═══ MATERIAL SUPPLIED ═══
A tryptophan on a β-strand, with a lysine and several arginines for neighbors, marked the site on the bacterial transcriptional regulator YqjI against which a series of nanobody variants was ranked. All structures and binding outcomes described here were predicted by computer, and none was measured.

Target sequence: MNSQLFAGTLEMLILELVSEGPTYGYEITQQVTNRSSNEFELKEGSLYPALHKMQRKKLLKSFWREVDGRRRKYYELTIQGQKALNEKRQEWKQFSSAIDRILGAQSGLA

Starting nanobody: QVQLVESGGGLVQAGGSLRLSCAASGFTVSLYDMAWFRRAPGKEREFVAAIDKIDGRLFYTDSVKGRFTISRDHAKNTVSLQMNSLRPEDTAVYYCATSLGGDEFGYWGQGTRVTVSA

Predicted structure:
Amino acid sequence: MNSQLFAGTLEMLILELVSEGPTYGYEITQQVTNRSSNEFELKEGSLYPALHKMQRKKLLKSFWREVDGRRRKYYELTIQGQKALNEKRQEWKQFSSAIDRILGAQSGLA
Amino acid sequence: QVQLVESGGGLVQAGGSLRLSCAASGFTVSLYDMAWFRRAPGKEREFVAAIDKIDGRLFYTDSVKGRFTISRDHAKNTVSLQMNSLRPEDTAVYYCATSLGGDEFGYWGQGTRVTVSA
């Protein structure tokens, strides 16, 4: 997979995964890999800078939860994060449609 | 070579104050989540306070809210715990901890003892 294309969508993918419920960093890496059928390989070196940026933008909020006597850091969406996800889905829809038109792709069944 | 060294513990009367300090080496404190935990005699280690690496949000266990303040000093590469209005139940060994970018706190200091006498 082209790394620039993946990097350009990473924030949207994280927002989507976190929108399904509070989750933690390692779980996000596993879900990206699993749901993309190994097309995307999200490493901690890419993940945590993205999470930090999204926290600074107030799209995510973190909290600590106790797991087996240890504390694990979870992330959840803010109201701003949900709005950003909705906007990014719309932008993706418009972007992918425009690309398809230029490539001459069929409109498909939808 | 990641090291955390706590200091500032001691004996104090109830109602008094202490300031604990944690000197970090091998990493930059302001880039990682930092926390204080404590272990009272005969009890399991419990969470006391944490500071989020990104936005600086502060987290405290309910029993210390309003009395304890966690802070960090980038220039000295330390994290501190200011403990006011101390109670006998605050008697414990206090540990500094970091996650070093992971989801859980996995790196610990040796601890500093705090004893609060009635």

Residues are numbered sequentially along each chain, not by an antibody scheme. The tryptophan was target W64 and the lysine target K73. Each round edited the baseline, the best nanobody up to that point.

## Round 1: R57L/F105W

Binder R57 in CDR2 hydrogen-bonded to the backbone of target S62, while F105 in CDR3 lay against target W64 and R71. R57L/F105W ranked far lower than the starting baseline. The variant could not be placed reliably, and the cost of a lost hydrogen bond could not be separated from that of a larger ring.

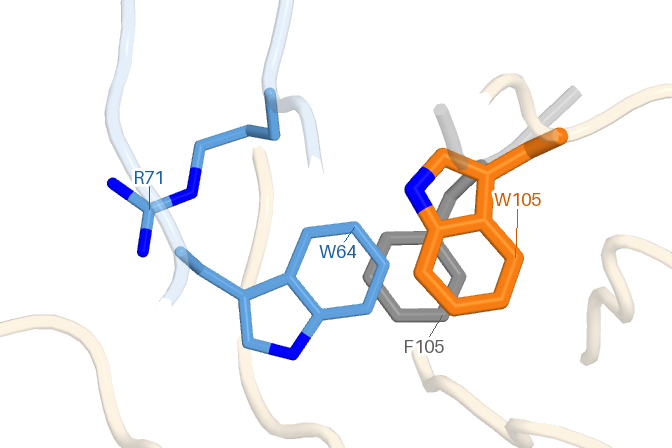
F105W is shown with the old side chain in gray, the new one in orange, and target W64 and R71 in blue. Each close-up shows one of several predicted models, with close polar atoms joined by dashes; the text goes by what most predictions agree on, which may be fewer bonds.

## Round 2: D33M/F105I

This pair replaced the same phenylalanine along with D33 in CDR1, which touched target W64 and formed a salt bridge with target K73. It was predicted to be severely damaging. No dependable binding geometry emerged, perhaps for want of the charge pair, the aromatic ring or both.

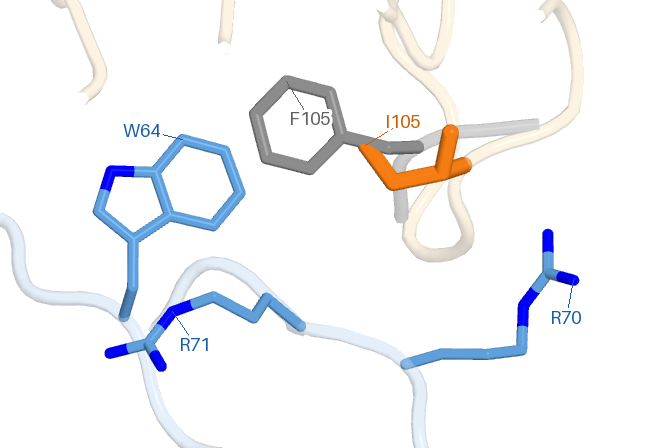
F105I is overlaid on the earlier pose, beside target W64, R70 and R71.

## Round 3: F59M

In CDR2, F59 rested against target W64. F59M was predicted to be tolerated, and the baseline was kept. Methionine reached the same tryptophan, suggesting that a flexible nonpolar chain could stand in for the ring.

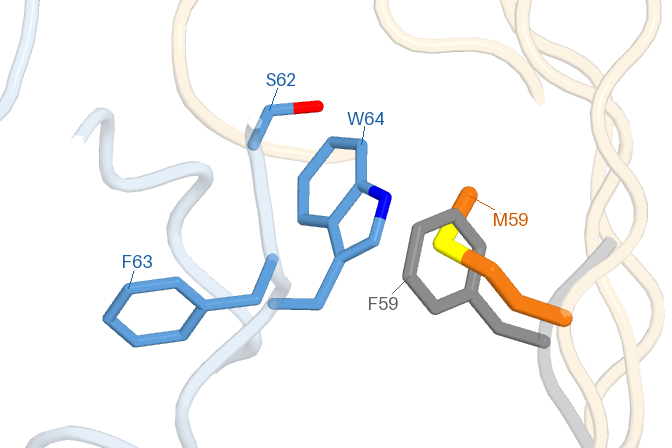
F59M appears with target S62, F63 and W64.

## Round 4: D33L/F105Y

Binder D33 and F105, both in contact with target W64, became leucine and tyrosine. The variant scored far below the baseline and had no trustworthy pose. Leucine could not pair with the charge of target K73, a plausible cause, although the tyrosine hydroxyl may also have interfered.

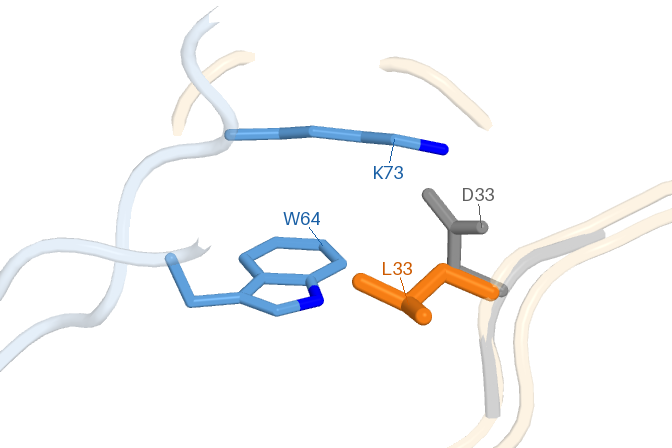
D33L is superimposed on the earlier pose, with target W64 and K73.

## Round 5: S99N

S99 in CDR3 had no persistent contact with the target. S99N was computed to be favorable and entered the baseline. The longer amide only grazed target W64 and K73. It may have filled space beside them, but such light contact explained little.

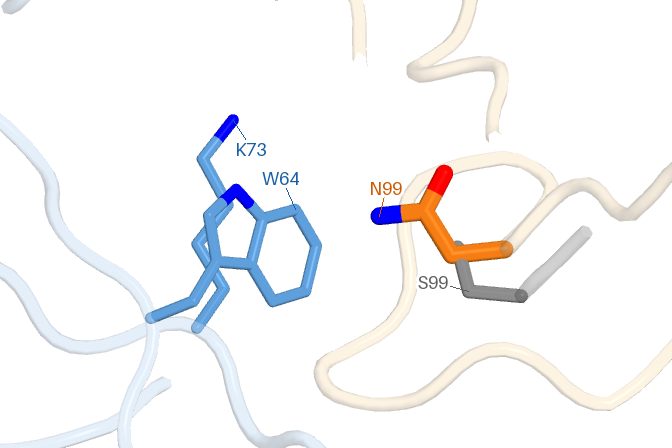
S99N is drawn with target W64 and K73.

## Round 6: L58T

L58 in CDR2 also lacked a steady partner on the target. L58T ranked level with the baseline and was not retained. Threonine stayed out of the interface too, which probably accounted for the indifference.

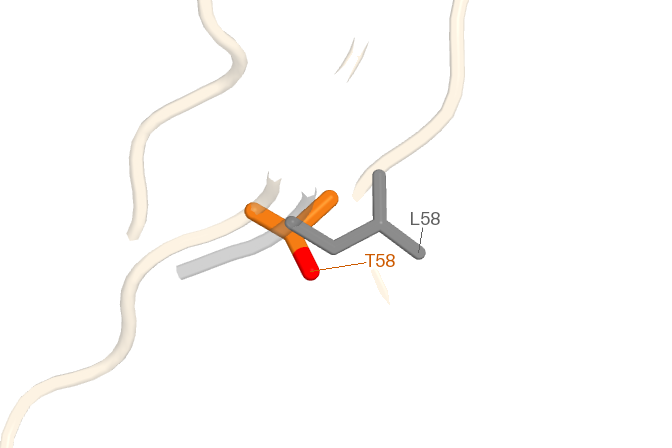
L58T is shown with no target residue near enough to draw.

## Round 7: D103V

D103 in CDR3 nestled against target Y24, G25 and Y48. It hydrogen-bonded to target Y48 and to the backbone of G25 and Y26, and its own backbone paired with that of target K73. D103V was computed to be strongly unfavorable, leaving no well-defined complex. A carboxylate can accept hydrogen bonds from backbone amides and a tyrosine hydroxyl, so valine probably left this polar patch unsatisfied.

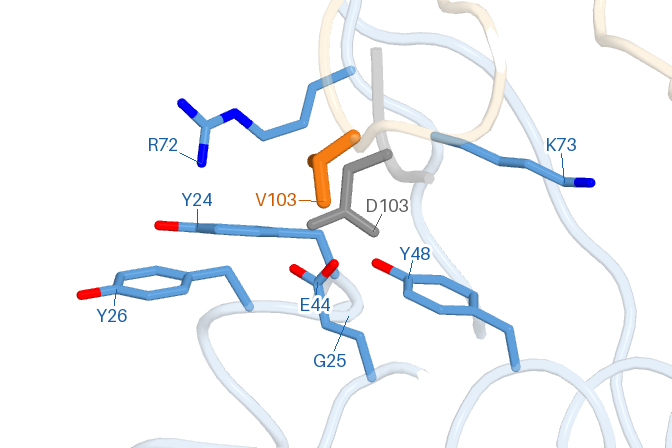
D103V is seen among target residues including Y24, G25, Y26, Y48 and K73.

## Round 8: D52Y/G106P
═══
═══ MATERIAL SUPPLIED ═══
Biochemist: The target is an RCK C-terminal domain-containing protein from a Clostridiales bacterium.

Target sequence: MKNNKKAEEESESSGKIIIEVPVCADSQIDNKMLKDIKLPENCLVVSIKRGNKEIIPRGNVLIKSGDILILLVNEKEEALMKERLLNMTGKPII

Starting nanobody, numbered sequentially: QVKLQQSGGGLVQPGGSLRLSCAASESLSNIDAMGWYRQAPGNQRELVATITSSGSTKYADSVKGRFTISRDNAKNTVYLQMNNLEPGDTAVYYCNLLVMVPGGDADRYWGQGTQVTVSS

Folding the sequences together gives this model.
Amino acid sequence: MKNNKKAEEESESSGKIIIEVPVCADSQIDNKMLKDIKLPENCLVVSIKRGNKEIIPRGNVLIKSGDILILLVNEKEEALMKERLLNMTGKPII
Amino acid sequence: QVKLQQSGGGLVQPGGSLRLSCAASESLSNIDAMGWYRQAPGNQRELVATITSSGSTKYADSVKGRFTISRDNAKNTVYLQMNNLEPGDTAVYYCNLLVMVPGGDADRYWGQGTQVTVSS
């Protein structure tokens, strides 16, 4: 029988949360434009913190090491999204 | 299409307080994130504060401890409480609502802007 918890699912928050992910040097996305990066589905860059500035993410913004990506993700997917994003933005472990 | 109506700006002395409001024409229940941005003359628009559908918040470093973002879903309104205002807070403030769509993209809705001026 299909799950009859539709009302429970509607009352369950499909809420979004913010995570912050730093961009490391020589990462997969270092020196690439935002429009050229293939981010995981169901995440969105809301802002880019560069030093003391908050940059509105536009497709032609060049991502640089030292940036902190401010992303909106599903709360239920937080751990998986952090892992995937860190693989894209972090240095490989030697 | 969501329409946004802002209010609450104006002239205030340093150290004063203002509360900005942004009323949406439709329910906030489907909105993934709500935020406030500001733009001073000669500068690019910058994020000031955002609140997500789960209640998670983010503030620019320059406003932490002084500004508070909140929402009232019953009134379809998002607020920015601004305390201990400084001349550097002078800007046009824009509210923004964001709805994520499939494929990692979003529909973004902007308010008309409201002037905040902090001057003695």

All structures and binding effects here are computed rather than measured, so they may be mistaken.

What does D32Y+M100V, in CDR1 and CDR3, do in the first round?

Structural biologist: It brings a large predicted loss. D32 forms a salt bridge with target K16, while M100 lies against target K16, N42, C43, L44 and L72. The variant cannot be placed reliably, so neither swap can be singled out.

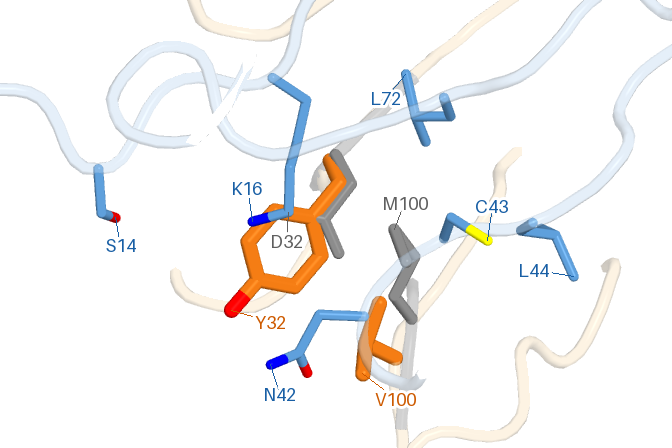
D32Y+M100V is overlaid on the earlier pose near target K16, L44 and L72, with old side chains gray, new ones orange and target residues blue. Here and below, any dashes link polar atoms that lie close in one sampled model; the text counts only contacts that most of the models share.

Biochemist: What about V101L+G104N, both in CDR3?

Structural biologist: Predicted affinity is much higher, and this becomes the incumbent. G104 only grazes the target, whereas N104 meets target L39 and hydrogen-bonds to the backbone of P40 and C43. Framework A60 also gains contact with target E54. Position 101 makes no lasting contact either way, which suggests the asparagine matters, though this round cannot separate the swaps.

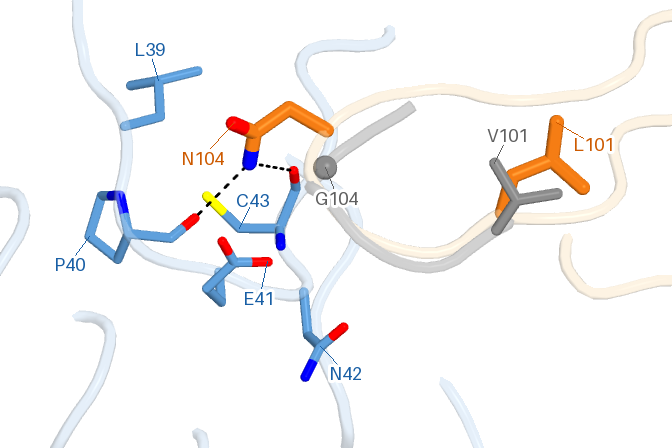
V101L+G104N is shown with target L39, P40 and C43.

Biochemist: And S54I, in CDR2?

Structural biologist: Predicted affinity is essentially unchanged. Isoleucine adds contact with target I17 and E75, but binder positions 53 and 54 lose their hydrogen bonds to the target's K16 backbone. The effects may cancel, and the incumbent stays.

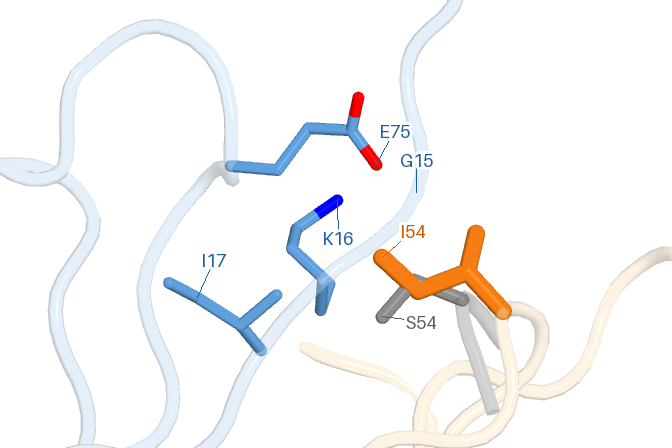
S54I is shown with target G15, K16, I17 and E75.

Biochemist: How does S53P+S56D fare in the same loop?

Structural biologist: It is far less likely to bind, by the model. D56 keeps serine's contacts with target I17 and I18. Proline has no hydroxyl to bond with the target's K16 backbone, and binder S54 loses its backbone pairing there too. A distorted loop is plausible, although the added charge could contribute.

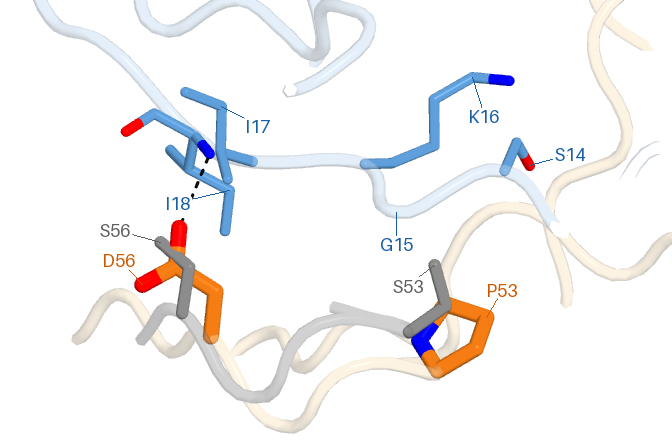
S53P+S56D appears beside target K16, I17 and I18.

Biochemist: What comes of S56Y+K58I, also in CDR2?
═══
═══ MATERIAL SUPPLIED ═══
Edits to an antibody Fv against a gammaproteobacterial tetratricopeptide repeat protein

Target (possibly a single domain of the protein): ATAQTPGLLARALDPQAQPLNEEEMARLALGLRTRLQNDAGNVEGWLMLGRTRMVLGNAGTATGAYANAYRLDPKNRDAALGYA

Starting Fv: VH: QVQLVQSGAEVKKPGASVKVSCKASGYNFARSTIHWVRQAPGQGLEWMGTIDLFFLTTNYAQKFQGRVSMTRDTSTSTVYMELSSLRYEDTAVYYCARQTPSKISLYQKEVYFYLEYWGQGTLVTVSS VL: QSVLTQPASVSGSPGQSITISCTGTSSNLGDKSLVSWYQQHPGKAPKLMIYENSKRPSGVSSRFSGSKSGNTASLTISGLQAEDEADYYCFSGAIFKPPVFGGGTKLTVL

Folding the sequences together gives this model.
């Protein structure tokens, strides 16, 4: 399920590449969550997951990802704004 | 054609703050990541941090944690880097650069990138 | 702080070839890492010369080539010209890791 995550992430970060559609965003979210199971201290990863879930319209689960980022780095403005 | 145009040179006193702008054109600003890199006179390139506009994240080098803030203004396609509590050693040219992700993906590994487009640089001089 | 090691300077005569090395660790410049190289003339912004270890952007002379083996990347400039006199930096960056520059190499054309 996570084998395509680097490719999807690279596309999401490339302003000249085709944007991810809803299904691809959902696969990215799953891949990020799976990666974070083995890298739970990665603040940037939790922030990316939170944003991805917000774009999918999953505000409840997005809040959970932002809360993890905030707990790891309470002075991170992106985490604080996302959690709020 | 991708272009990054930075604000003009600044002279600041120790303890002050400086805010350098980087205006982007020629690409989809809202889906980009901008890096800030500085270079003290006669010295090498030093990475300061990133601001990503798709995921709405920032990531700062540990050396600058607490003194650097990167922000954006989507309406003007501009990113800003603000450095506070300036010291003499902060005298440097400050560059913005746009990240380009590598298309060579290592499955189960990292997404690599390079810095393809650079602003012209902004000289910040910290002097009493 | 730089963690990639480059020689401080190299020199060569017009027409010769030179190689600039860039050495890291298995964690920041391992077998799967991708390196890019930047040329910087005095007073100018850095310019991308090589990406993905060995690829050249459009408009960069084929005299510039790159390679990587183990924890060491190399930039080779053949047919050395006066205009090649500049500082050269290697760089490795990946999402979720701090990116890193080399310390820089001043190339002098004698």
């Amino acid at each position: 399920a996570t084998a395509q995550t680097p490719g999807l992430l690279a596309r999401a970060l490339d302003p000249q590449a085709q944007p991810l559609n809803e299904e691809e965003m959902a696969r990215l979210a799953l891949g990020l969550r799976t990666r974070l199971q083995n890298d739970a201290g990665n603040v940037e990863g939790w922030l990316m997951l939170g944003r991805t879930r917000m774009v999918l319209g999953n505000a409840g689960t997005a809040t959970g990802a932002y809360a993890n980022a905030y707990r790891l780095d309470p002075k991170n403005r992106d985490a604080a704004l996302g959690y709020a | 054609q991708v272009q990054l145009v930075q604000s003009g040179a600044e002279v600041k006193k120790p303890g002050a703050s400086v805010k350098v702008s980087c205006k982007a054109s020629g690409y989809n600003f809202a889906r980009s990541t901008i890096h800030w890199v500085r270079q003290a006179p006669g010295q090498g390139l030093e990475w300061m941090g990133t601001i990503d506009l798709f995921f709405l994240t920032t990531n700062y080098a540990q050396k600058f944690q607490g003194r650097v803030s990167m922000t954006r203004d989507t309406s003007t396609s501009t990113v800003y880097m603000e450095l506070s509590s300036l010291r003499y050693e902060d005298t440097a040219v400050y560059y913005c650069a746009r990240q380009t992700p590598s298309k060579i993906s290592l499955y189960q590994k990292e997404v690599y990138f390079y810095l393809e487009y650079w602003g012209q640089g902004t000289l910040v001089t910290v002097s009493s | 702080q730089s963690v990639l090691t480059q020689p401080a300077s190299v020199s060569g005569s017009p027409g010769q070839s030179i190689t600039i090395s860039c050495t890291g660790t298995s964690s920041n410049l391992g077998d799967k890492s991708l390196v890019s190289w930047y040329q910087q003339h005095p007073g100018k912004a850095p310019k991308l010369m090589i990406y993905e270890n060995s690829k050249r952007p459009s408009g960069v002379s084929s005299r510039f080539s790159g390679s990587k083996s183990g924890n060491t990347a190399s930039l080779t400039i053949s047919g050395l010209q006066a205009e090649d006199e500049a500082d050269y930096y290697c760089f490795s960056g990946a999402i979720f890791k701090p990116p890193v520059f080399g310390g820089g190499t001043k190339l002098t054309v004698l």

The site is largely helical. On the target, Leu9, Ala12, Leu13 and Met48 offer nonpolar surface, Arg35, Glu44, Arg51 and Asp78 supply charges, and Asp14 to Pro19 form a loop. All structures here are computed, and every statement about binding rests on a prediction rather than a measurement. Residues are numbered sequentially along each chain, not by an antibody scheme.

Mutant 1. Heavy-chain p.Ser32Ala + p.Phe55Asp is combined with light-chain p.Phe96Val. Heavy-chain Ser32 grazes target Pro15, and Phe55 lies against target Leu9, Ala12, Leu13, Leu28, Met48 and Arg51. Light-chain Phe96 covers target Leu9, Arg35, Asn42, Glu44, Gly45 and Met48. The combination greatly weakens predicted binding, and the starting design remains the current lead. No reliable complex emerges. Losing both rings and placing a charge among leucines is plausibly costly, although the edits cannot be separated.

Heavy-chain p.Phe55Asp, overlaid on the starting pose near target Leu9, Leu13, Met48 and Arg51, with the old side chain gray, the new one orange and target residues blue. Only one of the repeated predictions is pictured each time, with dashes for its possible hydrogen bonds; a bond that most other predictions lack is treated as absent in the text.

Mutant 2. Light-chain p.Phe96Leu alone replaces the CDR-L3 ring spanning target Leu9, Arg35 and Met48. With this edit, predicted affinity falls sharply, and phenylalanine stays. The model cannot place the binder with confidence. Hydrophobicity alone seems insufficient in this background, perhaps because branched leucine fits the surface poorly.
═══
- AIM OF THE EXERCISE: Using the entries above, repeat exactly the lines from the one with "Structural biologist: It is" to the one with "Biochemist: What comes", both included, and leave the pictures behind.

- EXERCISE ANSWER:
Structural biologist: It is far less likely to bind, by the model. D56 keeps serine's contacts with target I17 and I18. Proline has no hydroxyl to bond with the target's K16 backbone, and binder S54 loses its backbone pairing there too. A distorted loop is plausible, although the added charge could contribute.

S53P+S56D appears beside target K16, I17 and I18.

Biochemist: What comes of S56Y+K58I, also in CDR2?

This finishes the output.